▶ [WORK TASK]: Which lines of the material contain the word "nonpolar"? Show each one.

▶ [DATA SHOWN]:
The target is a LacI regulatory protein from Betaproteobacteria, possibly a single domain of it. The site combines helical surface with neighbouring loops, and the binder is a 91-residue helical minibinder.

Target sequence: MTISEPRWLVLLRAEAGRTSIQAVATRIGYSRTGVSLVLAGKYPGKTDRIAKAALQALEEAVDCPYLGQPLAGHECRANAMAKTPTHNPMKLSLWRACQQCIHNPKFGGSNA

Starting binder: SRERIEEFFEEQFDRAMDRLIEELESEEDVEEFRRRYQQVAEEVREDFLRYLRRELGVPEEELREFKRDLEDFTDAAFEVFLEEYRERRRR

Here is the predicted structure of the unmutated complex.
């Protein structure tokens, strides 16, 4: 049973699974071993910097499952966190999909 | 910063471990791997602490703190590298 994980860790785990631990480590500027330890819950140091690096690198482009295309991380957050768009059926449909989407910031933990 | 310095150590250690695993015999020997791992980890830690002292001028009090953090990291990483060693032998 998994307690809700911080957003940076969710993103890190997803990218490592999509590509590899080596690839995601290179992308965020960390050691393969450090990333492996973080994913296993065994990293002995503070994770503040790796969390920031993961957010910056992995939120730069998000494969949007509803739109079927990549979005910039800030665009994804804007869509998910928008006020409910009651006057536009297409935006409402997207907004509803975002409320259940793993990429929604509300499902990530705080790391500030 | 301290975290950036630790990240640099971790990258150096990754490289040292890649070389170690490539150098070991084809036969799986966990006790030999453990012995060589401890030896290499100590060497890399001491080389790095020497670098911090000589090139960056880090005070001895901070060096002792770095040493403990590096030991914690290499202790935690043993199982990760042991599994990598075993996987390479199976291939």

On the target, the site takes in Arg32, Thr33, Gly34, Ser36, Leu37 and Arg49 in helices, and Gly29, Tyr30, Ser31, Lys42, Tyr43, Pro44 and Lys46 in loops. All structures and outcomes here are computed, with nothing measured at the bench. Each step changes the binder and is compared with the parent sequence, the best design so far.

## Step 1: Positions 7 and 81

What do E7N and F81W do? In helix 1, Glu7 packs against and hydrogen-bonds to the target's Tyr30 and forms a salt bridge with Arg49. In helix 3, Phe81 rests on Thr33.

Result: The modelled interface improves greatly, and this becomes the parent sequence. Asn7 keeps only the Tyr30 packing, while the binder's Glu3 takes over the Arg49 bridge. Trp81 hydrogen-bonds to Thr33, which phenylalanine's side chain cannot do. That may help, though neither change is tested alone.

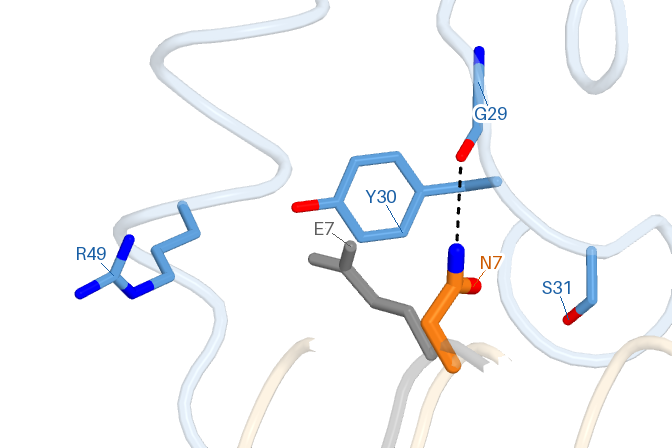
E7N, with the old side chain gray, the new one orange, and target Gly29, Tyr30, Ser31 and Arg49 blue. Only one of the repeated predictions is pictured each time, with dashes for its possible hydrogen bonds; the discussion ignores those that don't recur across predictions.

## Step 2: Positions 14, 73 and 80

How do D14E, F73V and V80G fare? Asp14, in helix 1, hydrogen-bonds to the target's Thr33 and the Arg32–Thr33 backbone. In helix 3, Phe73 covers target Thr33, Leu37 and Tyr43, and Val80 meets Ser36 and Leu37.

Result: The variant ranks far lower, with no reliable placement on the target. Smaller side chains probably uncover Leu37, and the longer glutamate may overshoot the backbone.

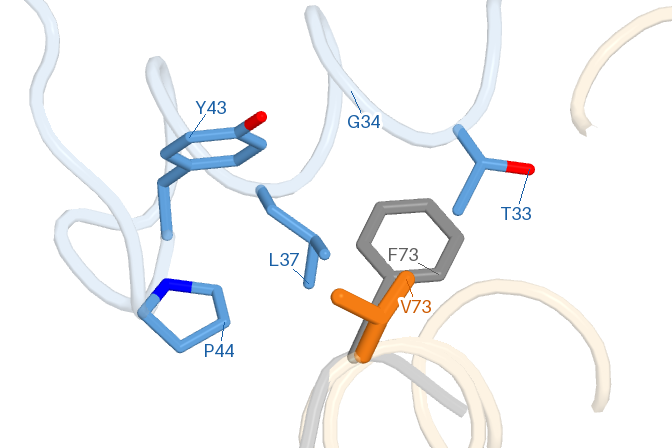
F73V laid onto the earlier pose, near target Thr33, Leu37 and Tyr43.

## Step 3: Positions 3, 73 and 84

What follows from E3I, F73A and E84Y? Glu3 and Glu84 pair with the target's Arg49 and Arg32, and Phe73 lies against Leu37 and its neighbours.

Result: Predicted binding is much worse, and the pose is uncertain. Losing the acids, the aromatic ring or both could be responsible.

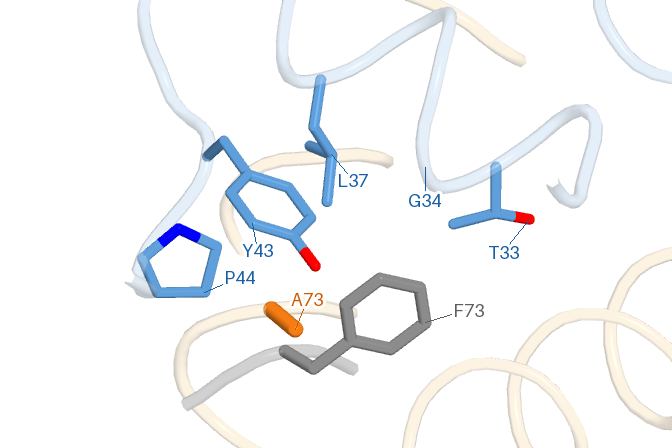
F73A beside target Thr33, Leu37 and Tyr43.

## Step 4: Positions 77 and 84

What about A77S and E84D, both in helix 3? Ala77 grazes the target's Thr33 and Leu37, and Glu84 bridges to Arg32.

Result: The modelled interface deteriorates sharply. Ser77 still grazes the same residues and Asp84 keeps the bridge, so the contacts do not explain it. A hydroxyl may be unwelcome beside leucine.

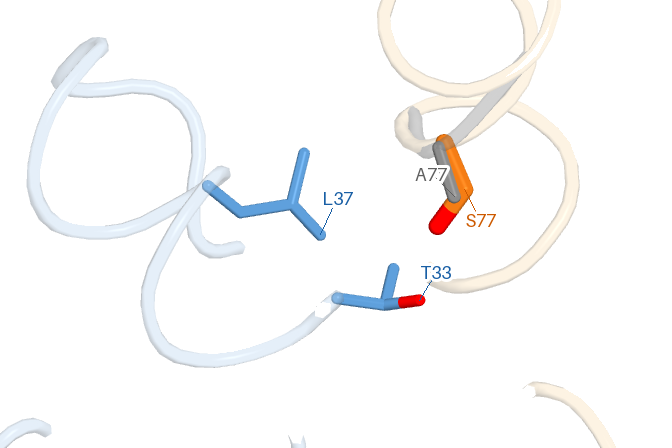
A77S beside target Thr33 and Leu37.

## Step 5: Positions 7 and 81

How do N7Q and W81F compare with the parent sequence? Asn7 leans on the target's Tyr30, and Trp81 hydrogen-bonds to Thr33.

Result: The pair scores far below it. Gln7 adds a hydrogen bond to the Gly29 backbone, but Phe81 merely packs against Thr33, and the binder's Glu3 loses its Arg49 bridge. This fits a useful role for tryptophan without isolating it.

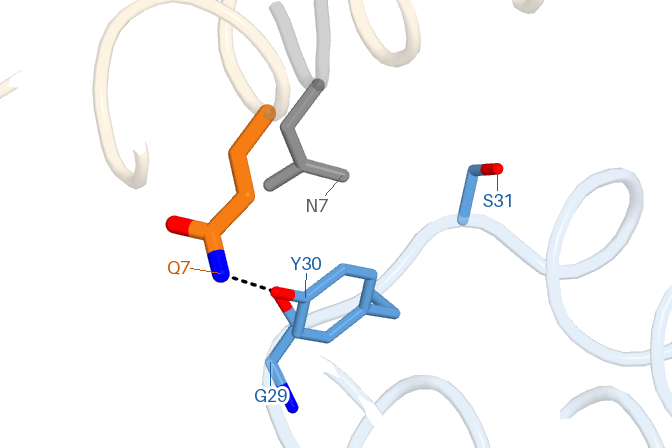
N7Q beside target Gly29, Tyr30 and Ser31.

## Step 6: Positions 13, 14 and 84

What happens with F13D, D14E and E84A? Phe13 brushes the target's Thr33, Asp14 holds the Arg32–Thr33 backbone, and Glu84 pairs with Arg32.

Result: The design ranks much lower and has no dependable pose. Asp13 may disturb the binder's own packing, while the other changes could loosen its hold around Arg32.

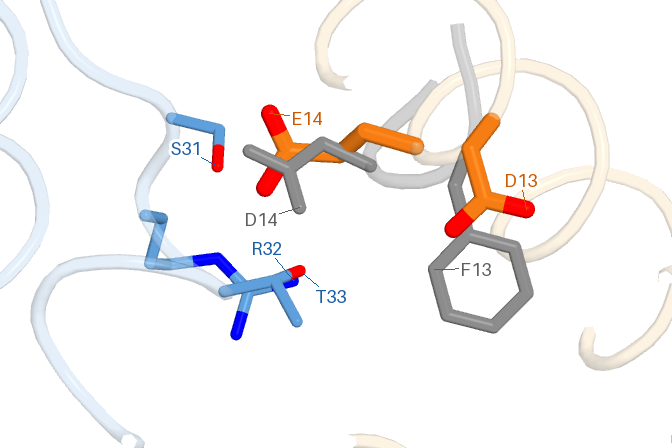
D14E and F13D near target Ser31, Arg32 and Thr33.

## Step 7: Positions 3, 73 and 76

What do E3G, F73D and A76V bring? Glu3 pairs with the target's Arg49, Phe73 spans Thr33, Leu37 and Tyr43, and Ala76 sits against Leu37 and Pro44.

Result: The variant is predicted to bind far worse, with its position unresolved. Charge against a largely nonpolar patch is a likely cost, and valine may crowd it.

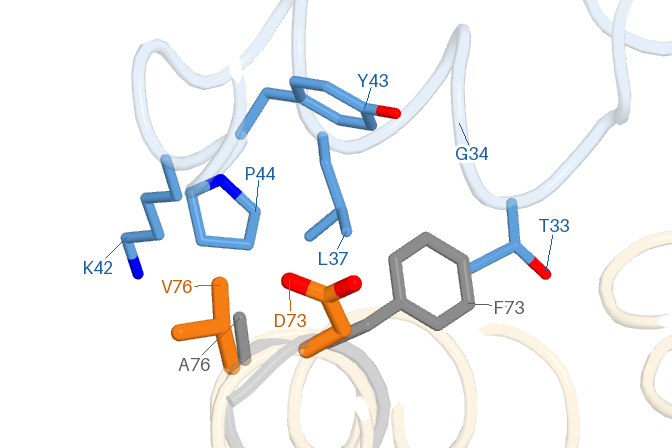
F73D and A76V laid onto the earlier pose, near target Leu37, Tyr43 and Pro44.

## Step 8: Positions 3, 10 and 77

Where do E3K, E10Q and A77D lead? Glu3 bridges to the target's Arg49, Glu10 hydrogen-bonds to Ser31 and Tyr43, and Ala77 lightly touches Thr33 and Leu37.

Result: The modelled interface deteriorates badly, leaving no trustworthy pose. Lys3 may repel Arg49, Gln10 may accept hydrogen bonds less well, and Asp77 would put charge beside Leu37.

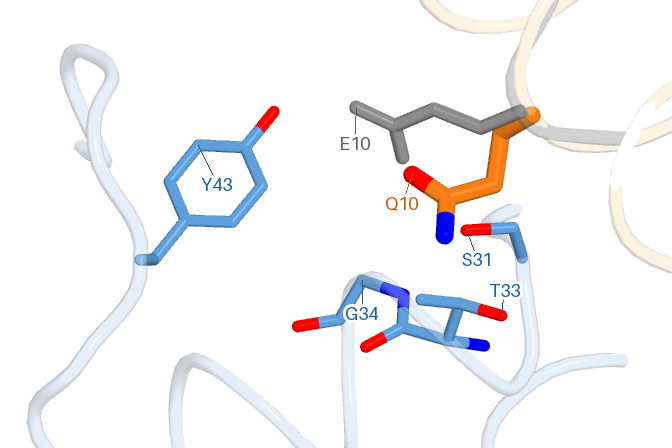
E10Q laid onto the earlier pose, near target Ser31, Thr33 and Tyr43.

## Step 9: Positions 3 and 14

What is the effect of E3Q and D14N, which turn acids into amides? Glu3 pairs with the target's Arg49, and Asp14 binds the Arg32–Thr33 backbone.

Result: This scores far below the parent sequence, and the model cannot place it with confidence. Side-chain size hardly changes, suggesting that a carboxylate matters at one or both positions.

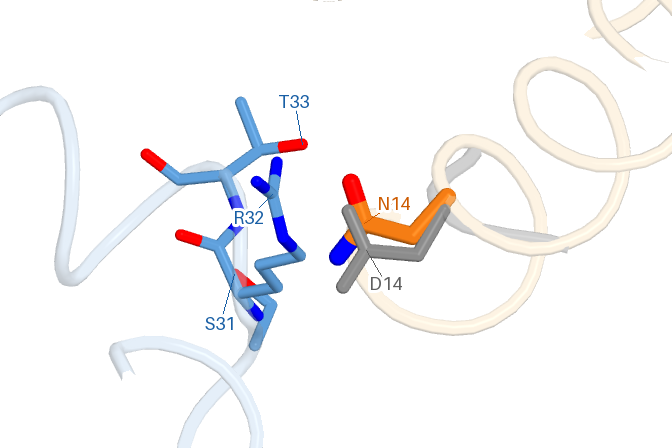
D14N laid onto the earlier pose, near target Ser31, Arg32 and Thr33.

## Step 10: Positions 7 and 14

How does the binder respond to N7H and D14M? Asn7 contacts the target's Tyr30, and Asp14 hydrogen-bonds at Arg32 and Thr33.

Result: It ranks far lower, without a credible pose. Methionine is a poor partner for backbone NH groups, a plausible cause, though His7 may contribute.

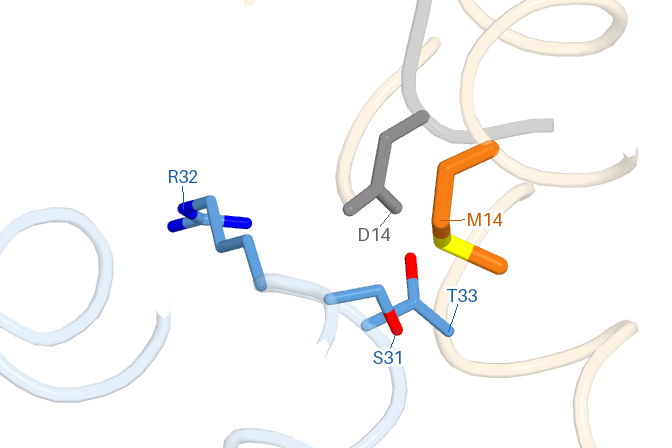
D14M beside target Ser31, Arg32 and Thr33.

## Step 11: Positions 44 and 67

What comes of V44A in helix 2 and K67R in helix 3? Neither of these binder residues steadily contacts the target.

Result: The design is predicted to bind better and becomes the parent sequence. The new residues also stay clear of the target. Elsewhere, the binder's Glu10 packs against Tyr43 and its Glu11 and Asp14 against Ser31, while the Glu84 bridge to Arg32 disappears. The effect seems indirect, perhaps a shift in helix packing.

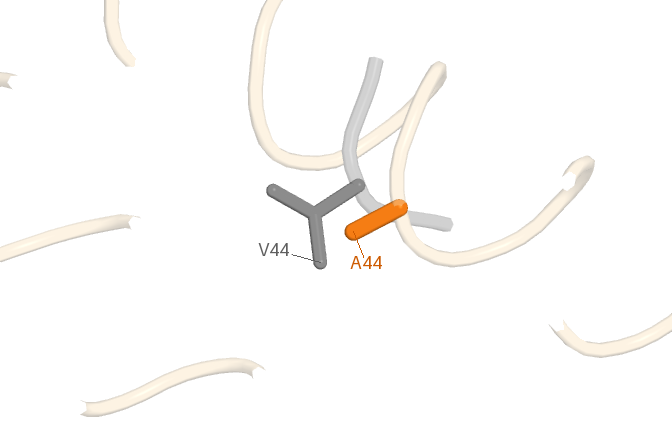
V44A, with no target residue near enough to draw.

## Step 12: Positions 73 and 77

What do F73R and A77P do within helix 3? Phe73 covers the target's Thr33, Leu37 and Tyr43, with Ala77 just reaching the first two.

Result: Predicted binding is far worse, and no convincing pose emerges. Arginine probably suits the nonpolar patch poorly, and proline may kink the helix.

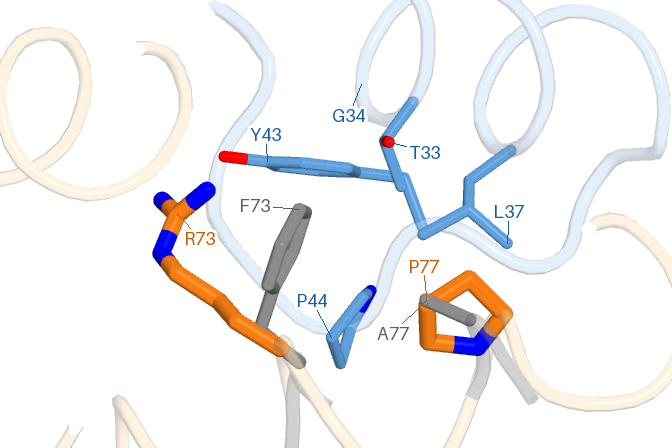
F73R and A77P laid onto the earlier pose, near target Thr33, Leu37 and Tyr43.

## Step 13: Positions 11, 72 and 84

▶ [ANSWER TO THE EXERCISE]:
Result: The variant is predicted to bind far worse, with its position unresolved. Charge against a largely nonpolar patch is a likely cost, and valine may crowd it.
Result: Predicted binding is far worse, and no convincing pose emerges. Arginine probably suits the nonpolar patch poorly, and proline may kink the helix.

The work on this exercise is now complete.